*** Opening of Listed records ***

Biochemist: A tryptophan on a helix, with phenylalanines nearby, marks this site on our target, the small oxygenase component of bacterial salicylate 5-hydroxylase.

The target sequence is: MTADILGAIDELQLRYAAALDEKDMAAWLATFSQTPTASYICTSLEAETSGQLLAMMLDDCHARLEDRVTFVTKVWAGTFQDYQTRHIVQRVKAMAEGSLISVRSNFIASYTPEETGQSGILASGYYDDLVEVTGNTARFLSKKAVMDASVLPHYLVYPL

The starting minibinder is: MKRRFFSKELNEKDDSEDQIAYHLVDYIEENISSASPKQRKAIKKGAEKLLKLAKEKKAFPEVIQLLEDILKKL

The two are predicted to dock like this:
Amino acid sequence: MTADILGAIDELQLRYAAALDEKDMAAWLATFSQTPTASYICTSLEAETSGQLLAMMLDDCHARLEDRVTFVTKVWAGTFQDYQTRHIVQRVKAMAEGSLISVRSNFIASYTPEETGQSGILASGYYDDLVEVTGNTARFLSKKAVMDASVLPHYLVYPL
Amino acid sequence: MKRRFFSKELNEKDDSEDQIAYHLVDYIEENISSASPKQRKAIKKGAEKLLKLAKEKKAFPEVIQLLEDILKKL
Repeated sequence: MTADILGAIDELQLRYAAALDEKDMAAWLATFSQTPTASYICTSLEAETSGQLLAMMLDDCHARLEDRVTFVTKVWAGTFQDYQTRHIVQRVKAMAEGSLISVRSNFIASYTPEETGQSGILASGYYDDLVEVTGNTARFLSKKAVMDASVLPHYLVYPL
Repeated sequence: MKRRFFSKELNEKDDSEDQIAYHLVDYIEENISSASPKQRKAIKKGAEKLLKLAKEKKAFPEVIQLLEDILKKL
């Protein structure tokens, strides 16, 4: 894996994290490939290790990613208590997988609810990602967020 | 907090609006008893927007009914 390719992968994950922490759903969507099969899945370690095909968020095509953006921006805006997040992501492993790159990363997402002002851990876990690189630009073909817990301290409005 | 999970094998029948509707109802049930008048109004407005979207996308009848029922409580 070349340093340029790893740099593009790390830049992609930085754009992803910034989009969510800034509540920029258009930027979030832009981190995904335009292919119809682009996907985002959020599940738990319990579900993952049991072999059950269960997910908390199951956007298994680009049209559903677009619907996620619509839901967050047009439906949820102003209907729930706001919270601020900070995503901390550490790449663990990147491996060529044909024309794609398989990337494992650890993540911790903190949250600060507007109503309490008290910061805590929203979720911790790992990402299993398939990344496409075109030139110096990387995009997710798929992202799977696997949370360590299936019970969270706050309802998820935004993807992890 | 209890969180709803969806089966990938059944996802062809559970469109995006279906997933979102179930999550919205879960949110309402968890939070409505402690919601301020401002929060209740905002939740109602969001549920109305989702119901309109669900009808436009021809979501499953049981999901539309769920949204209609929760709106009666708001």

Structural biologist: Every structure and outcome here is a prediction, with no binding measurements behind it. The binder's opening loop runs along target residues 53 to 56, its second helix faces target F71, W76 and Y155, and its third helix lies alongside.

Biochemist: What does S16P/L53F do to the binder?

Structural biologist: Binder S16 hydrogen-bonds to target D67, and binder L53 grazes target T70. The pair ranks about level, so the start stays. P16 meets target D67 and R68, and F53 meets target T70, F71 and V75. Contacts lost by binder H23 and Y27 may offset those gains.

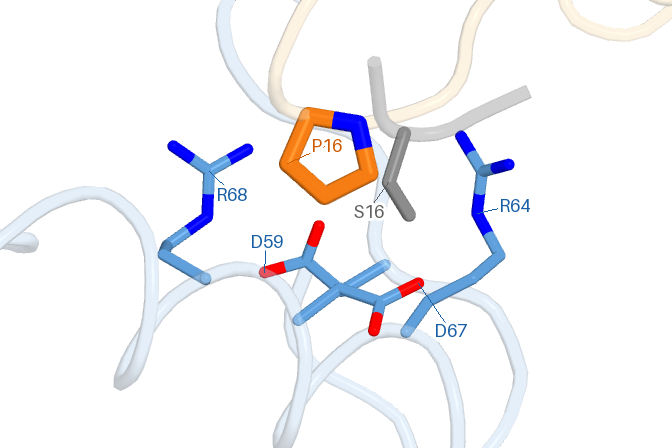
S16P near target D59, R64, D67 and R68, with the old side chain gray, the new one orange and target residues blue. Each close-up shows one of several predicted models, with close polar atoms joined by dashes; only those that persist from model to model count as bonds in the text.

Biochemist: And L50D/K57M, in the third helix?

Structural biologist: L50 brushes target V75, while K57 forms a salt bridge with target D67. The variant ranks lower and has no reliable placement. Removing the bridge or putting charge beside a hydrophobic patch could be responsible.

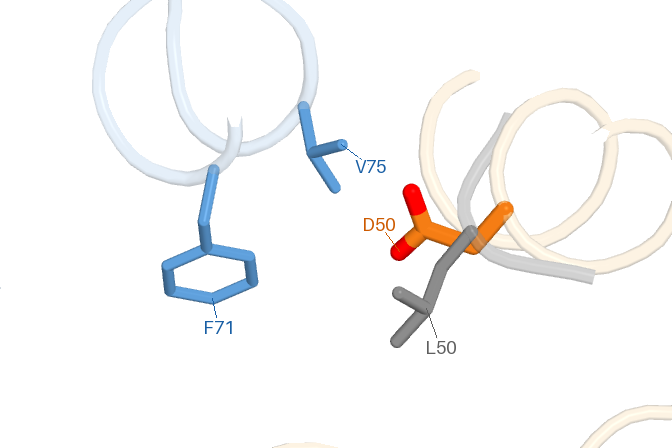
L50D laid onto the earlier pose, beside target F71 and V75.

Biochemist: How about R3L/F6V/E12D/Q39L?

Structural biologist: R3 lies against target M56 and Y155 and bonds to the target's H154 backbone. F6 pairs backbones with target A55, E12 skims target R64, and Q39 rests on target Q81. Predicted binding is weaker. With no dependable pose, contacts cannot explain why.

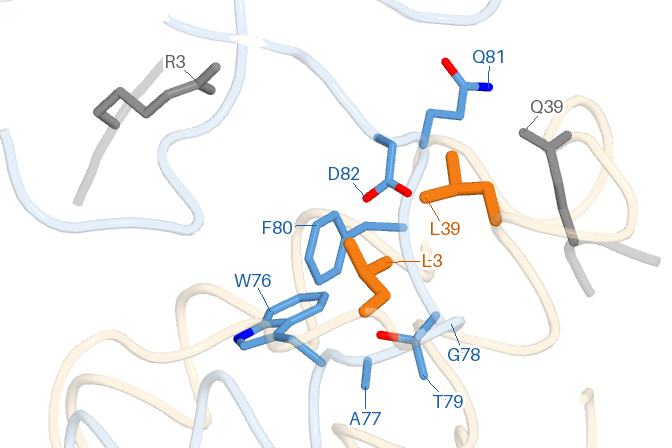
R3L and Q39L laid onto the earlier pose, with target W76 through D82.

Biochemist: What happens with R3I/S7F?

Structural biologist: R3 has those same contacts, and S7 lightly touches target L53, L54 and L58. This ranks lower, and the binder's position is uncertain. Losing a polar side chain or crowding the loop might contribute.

*** Close of Listed records ***

● What the exercise asks: Write out, word for word, the stretch of entries that begins at the line with "Biochemist: How about R3L/F6V/E12D/Q39L?" and ends at the line with "Biochemist: What happens with R3I/S7F?". Pictures do not belong in it.

● Task answer:
Biochemist: How about R3L/F6V/E12D/Q39L?

Structural biologist: R3 lies against target M56 and Y155 and bonds to the target's H154 backbone. F6 pairs backbones with target A55, E12 skims target R64, and Q39 rests on target Q81. Predicted binding is weaker. With no dependable pose, contacts cannot explain why.

R3L and Q39L laid onto the earlier pose, with target W76 through D82.

Biochemist: What happens with R3I/S7F?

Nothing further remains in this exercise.